- [Data provided]:
##############################

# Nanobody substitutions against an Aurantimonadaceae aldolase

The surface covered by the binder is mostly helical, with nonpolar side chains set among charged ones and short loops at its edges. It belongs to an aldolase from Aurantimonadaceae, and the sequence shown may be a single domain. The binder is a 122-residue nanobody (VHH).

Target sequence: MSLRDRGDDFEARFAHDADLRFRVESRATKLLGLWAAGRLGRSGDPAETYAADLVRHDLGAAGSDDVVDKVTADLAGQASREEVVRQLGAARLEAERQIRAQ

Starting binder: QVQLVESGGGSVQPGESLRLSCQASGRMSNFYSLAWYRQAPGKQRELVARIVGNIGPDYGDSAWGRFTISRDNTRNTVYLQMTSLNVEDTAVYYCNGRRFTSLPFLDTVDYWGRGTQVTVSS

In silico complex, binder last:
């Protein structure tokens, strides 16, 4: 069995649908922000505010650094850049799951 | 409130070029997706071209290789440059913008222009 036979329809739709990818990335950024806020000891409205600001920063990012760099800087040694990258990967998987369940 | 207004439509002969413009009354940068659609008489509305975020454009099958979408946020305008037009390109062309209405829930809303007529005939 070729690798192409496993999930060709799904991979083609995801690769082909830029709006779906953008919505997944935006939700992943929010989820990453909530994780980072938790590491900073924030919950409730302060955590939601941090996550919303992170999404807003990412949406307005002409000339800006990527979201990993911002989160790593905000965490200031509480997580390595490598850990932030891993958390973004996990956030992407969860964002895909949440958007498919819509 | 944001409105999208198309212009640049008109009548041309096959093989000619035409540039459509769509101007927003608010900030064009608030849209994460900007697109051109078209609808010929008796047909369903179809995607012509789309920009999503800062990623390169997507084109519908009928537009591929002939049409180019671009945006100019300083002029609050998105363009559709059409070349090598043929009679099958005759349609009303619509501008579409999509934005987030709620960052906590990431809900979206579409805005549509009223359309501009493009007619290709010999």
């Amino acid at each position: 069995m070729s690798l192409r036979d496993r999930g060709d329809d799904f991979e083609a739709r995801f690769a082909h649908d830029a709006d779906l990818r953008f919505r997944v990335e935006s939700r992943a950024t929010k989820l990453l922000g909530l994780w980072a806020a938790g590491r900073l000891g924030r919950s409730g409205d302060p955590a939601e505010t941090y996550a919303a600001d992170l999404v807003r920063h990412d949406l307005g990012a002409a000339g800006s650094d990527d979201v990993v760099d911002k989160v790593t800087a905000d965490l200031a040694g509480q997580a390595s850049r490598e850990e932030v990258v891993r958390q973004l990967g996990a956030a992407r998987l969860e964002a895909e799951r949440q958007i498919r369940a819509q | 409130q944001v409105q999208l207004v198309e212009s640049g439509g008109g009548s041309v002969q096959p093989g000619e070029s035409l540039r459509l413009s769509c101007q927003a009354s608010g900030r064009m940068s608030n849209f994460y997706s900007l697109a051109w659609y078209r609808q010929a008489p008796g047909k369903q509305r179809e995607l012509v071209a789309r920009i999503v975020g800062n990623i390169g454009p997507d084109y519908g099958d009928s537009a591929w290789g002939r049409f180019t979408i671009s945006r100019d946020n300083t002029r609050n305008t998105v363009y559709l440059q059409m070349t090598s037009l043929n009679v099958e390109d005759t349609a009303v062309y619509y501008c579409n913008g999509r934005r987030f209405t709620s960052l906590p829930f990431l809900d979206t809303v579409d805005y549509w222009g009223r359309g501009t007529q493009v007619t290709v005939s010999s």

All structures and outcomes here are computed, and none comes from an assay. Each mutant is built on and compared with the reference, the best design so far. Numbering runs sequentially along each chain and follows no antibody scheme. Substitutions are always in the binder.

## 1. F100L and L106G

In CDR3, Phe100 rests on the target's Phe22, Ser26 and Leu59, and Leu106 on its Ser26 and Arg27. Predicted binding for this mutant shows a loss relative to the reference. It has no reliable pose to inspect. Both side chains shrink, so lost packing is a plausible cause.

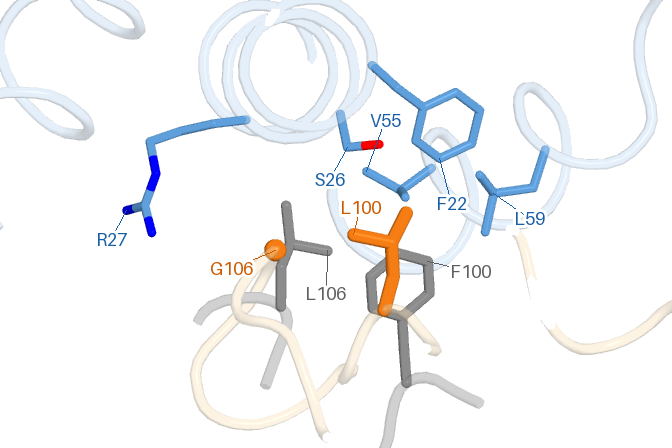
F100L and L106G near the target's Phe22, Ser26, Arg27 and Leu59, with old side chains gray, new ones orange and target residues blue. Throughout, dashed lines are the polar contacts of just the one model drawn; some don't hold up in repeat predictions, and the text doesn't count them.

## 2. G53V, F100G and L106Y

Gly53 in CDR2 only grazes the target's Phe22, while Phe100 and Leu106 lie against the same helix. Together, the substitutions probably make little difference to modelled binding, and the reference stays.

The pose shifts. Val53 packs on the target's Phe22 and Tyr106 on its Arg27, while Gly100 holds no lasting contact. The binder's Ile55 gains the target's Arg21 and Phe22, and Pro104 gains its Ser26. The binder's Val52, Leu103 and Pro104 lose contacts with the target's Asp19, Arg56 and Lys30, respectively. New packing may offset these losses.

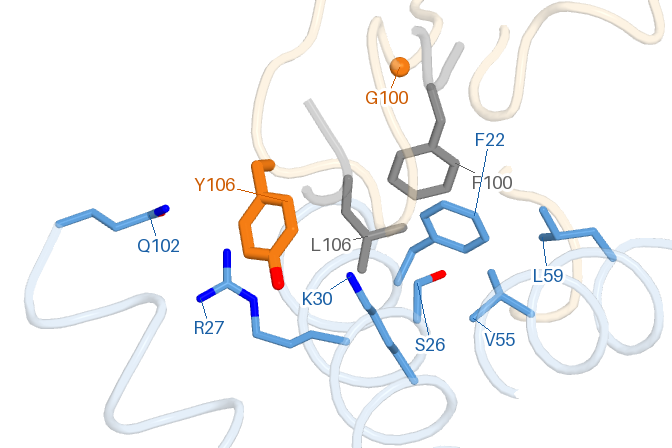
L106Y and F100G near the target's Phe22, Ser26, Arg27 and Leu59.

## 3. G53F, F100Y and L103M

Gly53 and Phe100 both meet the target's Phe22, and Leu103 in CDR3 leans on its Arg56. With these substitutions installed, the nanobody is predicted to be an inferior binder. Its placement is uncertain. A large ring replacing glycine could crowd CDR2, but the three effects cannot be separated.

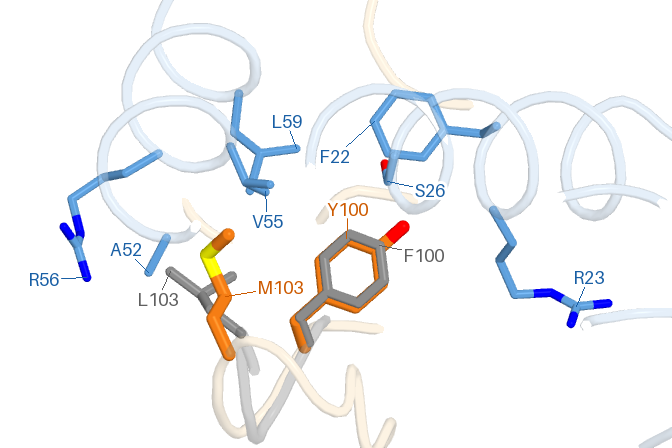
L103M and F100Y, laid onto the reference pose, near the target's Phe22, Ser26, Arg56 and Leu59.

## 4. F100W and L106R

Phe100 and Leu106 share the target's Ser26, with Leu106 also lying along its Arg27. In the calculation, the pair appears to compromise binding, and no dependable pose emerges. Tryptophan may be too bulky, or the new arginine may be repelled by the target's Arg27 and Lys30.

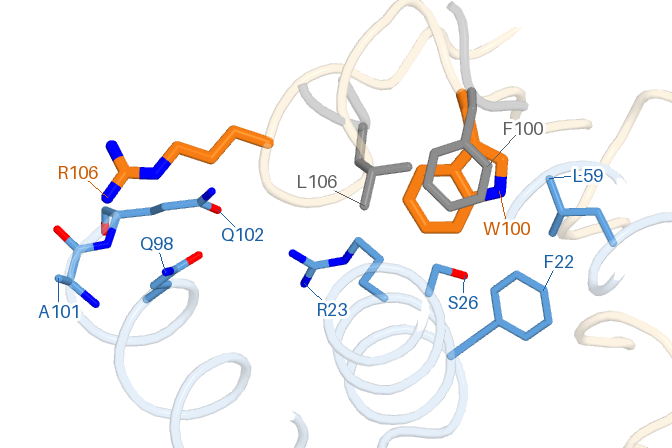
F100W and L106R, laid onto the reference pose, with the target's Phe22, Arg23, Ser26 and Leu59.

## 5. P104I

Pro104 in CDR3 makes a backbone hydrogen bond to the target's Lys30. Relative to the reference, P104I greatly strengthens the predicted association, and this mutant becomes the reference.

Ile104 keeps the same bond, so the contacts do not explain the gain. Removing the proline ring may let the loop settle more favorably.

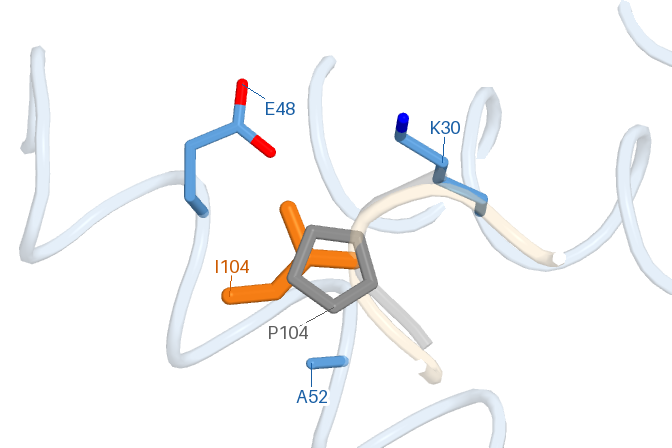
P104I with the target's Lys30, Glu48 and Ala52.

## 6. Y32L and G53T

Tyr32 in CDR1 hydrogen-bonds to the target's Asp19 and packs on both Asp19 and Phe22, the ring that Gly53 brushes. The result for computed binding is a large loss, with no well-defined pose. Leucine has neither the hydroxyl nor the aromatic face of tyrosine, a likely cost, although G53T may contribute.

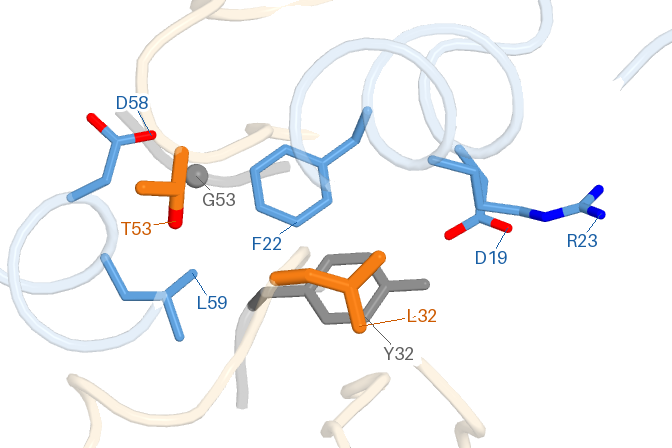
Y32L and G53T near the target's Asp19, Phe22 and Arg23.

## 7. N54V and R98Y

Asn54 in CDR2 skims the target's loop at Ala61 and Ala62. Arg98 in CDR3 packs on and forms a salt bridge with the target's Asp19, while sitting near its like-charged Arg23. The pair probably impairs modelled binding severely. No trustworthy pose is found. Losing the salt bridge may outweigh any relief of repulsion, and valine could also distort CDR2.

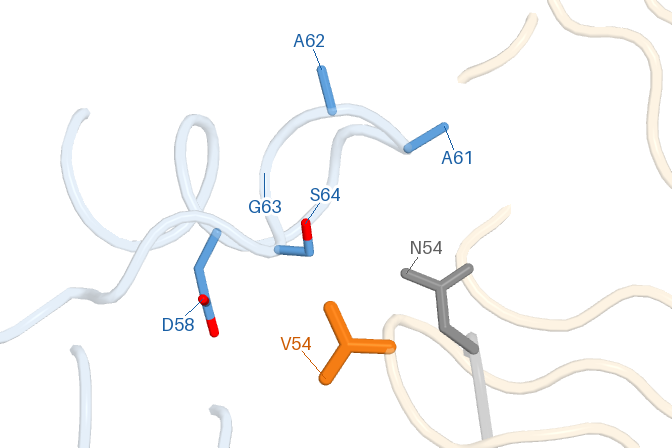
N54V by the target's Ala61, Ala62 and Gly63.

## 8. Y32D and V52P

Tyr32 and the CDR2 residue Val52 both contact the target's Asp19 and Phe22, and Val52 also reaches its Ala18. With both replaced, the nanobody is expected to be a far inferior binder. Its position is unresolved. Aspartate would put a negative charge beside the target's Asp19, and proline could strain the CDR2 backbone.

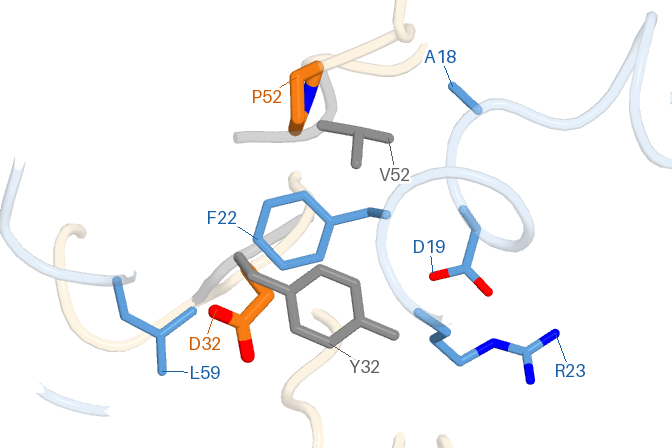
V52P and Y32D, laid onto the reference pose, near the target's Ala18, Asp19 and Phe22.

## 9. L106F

##############################

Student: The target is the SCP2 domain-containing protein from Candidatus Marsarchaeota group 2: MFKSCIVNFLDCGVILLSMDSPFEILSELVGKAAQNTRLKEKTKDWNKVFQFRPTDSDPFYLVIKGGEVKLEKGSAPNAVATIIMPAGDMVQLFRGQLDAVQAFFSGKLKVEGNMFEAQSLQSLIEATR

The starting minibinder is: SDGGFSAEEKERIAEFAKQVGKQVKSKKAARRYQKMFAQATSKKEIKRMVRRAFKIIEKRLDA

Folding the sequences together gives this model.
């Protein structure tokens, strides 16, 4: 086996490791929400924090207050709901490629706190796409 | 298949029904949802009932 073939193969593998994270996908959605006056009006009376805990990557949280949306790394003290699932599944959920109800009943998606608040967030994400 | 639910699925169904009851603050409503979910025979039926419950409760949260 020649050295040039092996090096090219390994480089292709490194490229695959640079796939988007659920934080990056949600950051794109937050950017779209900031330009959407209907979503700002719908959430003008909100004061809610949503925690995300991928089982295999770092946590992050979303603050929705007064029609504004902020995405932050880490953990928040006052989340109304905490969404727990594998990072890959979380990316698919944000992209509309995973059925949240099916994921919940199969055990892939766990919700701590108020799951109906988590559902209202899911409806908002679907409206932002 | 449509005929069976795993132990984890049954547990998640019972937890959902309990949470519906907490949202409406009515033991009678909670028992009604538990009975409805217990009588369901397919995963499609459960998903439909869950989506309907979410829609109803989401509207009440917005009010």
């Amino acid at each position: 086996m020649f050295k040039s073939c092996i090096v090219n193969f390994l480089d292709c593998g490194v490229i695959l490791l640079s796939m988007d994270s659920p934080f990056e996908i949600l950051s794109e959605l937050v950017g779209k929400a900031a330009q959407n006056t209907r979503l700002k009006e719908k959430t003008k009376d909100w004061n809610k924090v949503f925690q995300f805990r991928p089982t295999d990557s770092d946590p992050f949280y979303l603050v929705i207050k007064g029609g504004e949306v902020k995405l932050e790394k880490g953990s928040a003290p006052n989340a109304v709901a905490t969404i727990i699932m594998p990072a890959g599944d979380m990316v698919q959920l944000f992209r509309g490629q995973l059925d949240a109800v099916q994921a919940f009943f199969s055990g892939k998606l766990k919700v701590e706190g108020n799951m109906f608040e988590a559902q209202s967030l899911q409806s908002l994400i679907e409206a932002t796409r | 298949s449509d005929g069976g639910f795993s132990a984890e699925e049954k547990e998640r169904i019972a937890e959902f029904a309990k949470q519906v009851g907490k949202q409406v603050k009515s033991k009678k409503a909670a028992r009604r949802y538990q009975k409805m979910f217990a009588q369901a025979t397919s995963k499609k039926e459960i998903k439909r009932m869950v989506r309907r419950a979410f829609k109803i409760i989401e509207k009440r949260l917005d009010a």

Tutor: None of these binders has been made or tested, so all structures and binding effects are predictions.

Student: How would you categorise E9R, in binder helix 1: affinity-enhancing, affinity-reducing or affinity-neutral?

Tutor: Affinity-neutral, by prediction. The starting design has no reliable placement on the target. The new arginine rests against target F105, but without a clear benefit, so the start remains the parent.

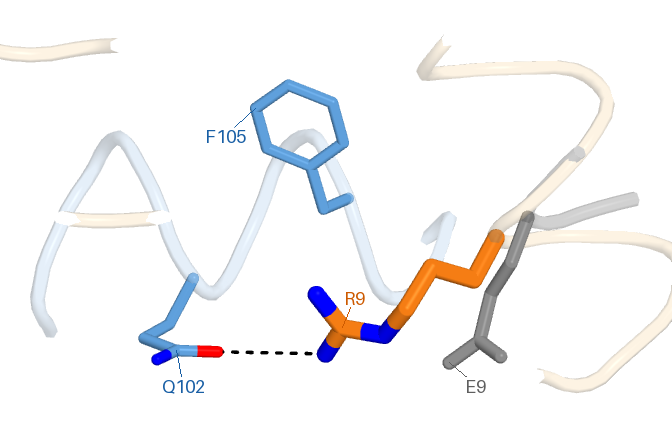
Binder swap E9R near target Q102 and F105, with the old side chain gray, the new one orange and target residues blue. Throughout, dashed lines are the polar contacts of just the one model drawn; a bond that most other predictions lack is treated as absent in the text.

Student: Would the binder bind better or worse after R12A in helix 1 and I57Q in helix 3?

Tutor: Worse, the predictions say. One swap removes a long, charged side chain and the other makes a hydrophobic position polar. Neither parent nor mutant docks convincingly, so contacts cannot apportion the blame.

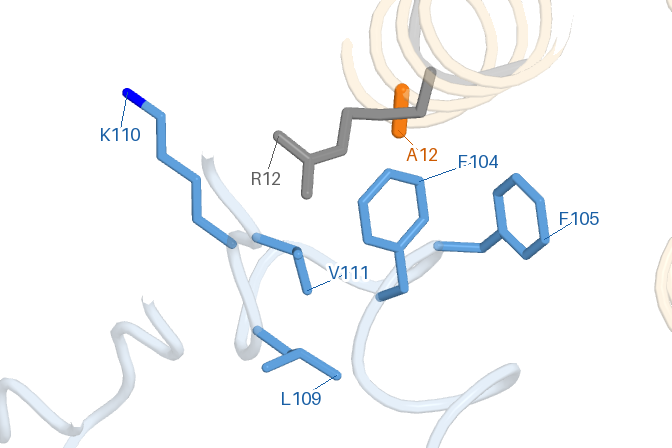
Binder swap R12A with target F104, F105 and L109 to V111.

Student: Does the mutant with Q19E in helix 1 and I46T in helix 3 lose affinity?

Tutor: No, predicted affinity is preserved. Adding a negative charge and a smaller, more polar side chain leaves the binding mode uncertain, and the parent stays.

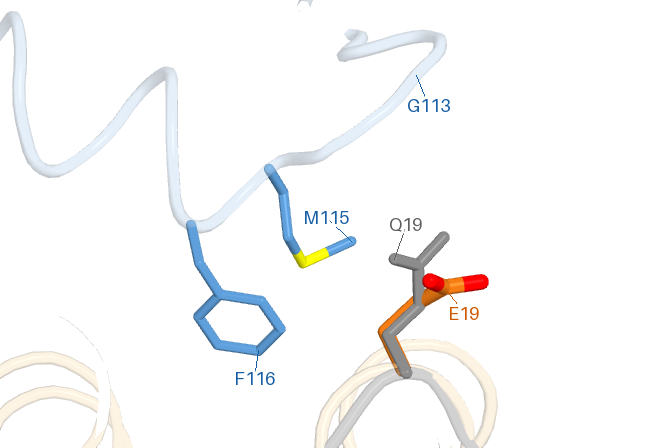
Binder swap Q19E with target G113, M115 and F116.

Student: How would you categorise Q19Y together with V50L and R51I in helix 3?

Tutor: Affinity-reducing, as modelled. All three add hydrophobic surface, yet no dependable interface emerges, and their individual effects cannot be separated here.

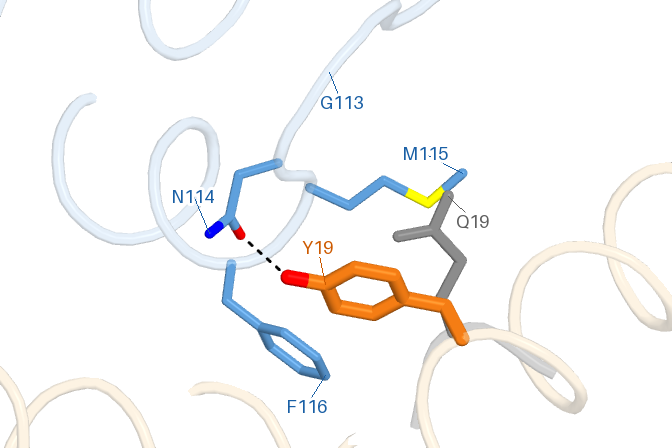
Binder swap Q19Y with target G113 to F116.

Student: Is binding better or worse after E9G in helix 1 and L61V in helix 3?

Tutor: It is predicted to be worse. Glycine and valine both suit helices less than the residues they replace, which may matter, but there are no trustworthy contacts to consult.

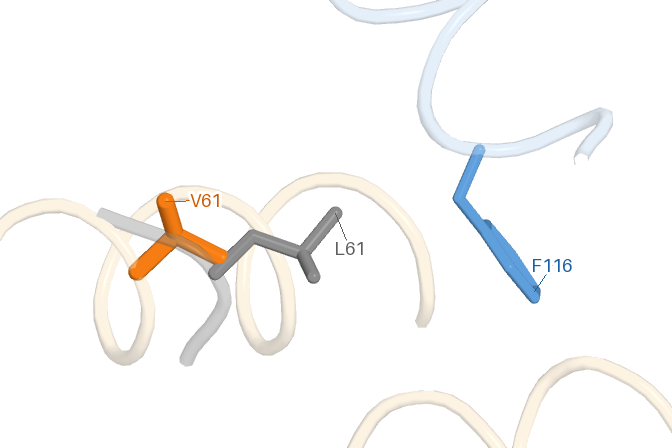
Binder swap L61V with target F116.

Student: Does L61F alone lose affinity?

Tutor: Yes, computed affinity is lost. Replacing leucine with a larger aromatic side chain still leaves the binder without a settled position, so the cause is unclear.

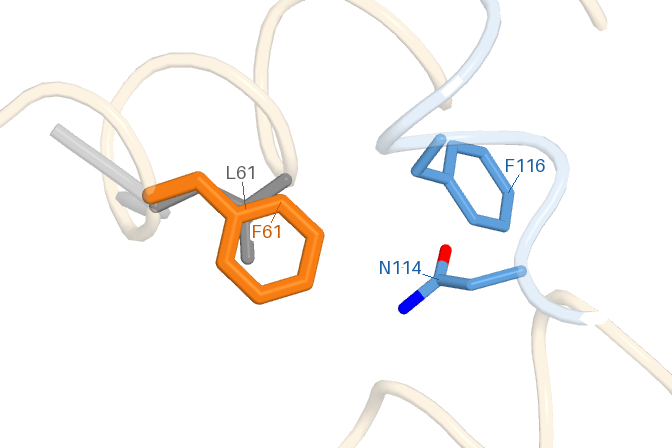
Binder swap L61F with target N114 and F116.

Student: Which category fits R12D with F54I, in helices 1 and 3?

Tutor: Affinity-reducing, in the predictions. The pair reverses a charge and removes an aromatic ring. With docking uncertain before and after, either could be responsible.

##############################

- [Exercise goal]: Your output should be the lines above from the one that contains "## 5. P104I" through the one that contains "## 7. N54V and R98Y", word for word, with pictures left out.

- [Solution to this task]:
## 5. P104I

Pro104 in CDR3 makes a backbone hydrogen bond to the target's Lys30. Relative to the reference, P104I greatly strengthens the predicted association, and this mutant becomes the reference.

Ile104 keeps the same bond, so the contacts do not explain the gain. Removing the proline ring may let the loop settle more favorably.

P104I with the target's Lys30, Glu48 and Ala52.

## 6. Y32L and G53T

Tyr32 in CDR1 hydrogen-bonds to the target's Asp19 and packs on both Asp19 and Phe22, the ring that Gly53 brushes. The result for computed binding is a large loss, with no well-defined pose. Leucine has neither the hydroxyl nor the aromatic face of tyrosine, a likely cost, although G53T may contribute.

Y32L and G53T near the target's Asp19, Phe22 and Arg23.

## 7. N54V and R98Y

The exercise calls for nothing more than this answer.